### Work to complete
Write down the lines exactly as they appear, from the one that contains "## F8R + I37F + E53D + F84L" through the final line of the records, so that both ends are kept and no pictures come along.

### Provided entries
= Beginning of Section =

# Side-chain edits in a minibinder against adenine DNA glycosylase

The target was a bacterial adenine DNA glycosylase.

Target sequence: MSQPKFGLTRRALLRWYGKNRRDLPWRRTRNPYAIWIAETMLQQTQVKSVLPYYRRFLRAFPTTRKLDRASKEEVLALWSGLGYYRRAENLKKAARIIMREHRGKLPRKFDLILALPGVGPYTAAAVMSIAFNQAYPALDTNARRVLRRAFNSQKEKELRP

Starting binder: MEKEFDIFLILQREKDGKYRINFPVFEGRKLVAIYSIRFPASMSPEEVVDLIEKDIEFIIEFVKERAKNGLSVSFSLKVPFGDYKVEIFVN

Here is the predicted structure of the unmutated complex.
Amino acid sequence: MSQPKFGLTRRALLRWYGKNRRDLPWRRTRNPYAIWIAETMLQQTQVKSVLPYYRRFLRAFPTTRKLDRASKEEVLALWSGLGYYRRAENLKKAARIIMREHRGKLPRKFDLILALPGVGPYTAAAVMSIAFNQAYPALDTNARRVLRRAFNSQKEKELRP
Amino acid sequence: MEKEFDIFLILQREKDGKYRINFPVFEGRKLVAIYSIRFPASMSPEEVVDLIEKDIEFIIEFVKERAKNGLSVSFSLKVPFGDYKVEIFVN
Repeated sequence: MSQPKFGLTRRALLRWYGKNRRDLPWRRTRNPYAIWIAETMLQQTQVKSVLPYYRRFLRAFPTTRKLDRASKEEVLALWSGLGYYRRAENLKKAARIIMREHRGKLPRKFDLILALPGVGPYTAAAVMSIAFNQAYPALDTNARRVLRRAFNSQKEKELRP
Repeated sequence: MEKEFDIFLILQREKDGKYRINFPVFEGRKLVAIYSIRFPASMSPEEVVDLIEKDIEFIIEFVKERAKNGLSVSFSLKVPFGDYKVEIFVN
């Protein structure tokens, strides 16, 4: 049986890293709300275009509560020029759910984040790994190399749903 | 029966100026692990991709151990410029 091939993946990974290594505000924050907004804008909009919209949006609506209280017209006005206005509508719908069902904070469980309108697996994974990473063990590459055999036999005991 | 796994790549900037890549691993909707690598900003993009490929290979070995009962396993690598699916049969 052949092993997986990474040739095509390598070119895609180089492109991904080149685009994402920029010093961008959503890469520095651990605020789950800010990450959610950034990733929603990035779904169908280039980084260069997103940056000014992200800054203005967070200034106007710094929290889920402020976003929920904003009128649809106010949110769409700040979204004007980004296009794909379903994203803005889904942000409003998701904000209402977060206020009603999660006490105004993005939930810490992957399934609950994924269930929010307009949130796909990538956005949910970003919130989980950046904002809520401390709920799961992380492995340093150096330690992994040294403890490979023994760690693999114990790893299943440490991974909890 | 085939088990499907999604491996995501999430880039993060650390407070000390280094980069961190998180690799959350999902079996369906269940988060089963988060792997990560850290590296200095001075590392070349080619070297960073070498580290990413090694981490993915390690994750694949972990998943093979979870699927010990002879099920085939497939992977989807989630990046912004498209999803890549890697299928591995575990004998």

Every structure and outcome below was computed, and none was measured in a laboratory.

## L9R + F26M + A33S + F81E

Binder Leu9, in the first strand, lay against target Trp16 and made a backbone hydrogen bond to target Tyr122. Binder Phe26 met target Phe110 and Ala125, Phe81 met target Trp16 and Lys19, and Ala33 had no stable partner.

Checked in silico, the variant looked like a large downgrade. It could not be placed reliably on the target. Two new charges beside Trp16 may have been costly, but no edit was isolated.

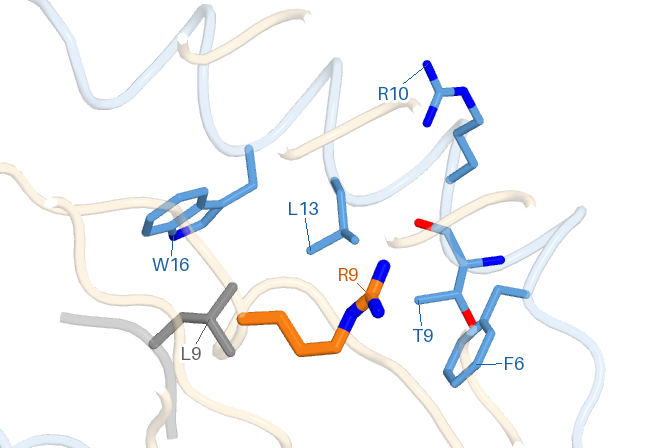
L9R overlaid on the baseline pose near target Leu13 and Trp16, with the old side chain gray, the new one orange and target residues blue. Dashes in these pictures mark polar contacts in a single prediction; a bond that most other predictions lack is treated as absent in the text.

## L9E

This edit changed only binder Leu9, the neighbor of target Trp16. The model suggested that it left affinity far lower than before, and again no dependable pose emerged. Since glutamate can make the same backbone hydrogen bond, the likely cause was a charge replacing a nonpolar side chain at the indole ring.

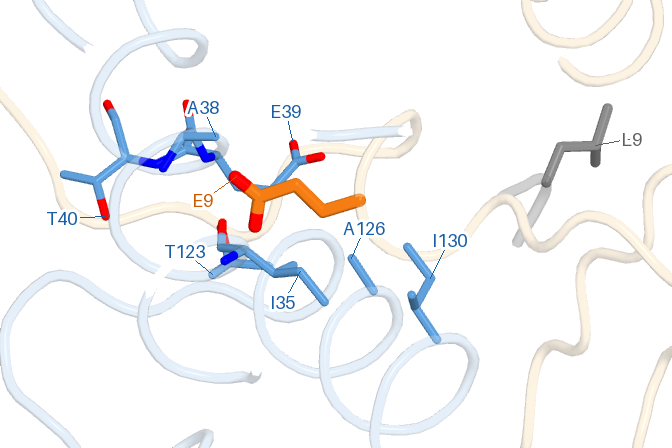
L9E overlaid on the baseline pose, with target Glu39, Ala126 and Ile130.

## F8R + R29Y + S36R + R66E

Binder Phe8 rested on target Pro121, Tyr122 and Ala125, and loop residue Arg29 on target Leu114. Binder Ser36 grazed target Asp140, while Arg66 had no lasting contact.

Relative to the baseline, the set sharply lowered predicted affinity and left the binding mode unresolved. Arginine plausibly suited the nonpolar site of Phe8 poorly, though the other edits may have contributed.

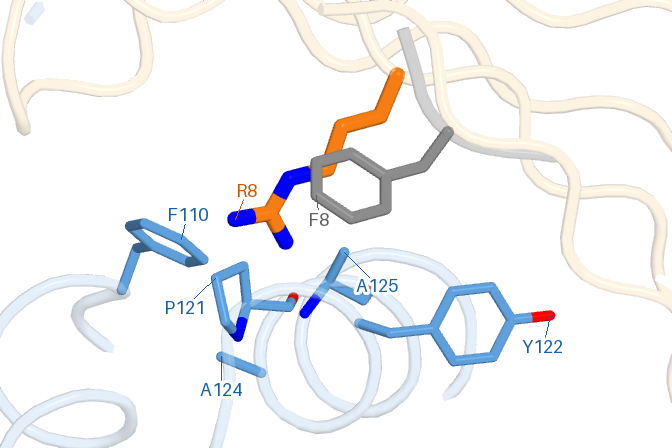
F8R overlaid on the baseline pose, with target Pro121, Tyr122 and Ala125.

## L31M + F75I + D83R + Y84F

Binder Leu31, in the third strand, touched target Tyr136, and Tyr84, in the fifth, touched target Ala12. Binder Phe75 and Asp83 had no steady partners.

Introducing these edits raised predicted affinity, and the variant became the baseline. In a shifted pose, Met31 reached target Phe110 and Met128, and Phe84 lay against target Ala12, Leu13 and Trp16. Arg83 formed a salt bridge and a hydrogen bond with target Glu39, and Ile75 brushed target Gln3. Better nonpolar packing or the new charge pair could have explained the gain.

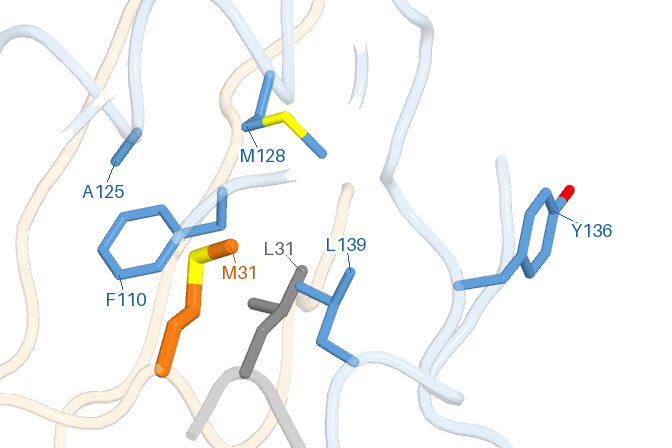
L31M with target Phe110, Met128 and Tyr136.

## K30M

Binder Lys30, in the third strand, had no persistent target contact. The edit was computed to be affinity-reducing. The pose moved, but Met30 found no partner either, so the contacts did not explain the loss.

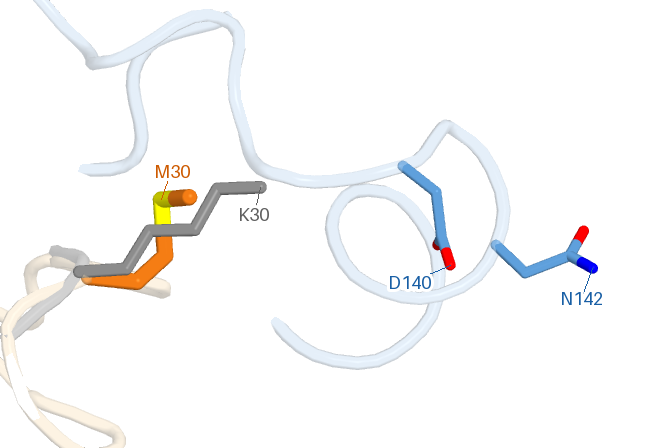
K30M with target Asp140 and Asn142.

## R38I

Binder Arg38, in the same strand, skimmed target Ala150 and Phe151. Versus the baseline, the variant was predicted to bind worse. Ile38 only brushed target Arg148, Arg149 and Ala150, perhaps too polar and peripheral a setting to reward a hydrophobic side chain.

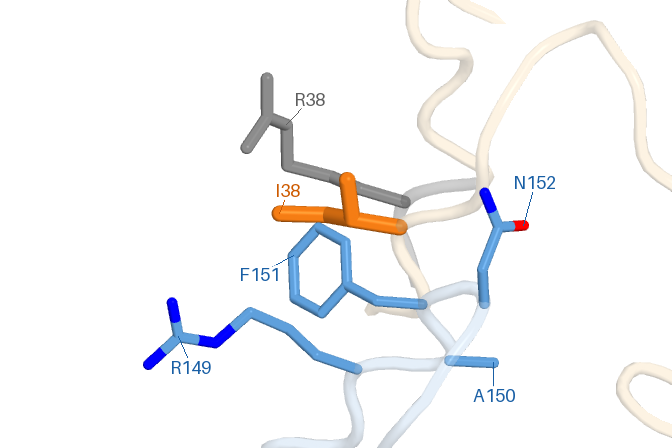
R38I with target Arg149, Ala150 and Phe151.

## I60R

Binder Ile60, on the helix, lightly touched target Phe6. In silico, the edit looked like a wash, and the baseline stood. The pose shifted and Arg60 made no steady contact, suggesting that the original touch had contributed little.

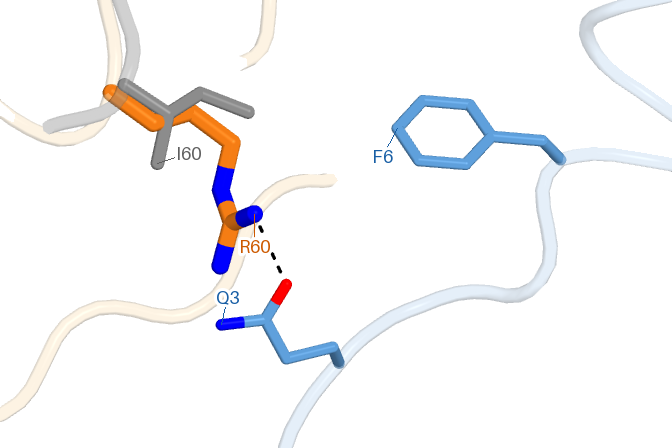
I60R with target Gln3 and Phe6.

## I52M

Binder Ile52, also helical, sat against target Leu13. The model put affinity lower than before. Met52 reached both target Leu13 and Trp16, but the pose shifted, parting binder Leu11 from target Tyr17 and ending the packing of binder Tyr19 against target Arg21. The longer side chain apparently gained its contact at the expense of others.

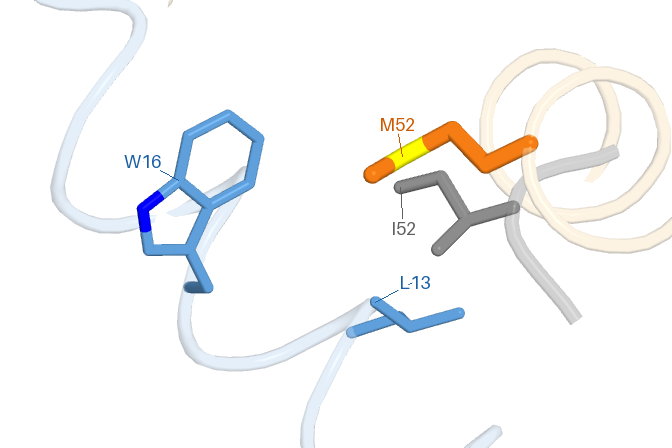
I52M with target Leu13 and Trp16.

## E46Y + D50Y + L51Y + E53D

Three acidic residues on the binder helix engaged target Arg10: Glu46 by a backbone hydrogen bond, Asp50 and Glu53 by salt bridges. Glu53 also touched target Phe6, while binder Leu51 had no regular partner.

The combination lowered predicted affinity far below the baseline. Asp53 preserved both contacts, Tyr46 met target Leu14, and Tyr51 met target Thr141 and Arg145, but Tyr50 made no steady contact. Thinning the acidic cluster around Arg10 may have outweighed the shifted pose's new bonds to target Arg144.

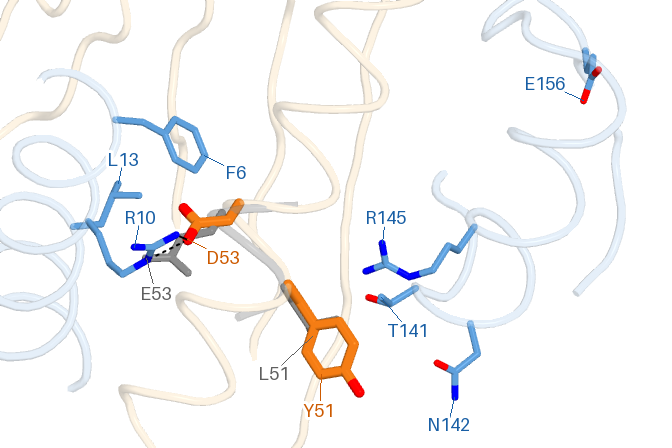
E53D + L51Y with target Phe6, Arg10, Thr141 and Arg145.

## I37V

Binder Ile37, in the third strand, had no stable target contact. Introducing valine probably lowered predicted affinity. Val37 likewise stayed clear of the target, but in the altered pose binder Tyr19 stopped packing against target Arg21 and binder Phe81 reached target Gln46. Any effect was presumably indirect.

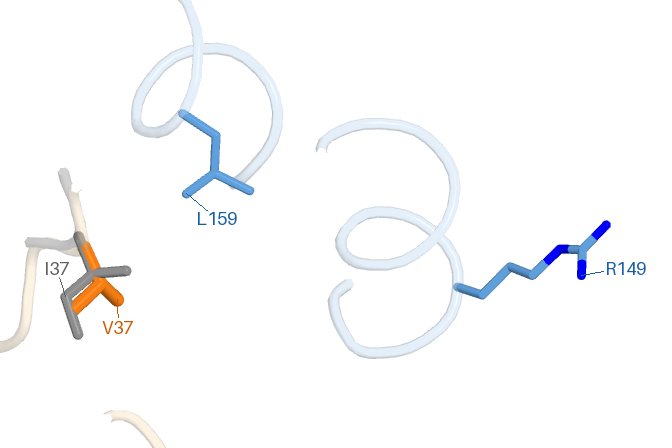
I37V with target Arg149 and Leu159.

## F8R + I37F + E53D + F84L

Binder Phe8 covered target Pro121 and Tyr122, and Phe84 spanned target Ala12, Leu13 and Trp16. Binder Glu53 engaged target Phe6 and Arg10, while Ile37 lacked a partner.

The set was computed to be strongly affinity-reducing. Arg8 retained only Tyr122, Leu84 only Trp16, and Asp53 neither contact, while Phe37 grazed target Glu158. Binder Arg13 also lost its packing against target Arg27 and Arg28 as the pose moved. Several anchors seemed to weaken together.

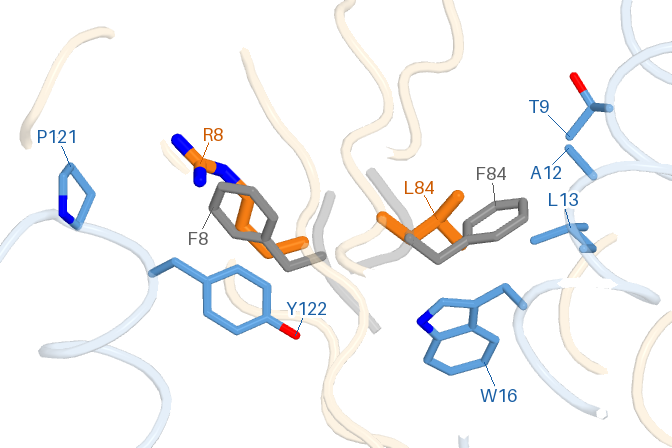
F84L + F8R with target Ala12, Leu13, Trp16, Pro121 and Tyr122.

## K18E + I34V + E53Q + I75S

= End of Section =

### Solution to this problem
## F8R + I37F + E53D + F84L

Binder Phe8 covered target Pro121 and Tyr122, and Phe84 spanned target Ala12, Leu13 and Trp16. Binder Glu53 engaged target Phe6 and Arg10, while Ile37 lacked a partner.

The set was computed to be strongly affinity-reducing. Arg8 retained only Tyr122, Leu84 only Trp16, and Asp53 neither contact, while Phe37 grazed target Glu158. Binder Arg13 also lost its packing against target Arg27 and Arg28 as the pose moved. Several anchors seemed to weaken together.

F84L + F8R with target Ala12, Leu13, Trp16, Pro121 and Tyr122.

## K18E + I34V + E53Q + I75S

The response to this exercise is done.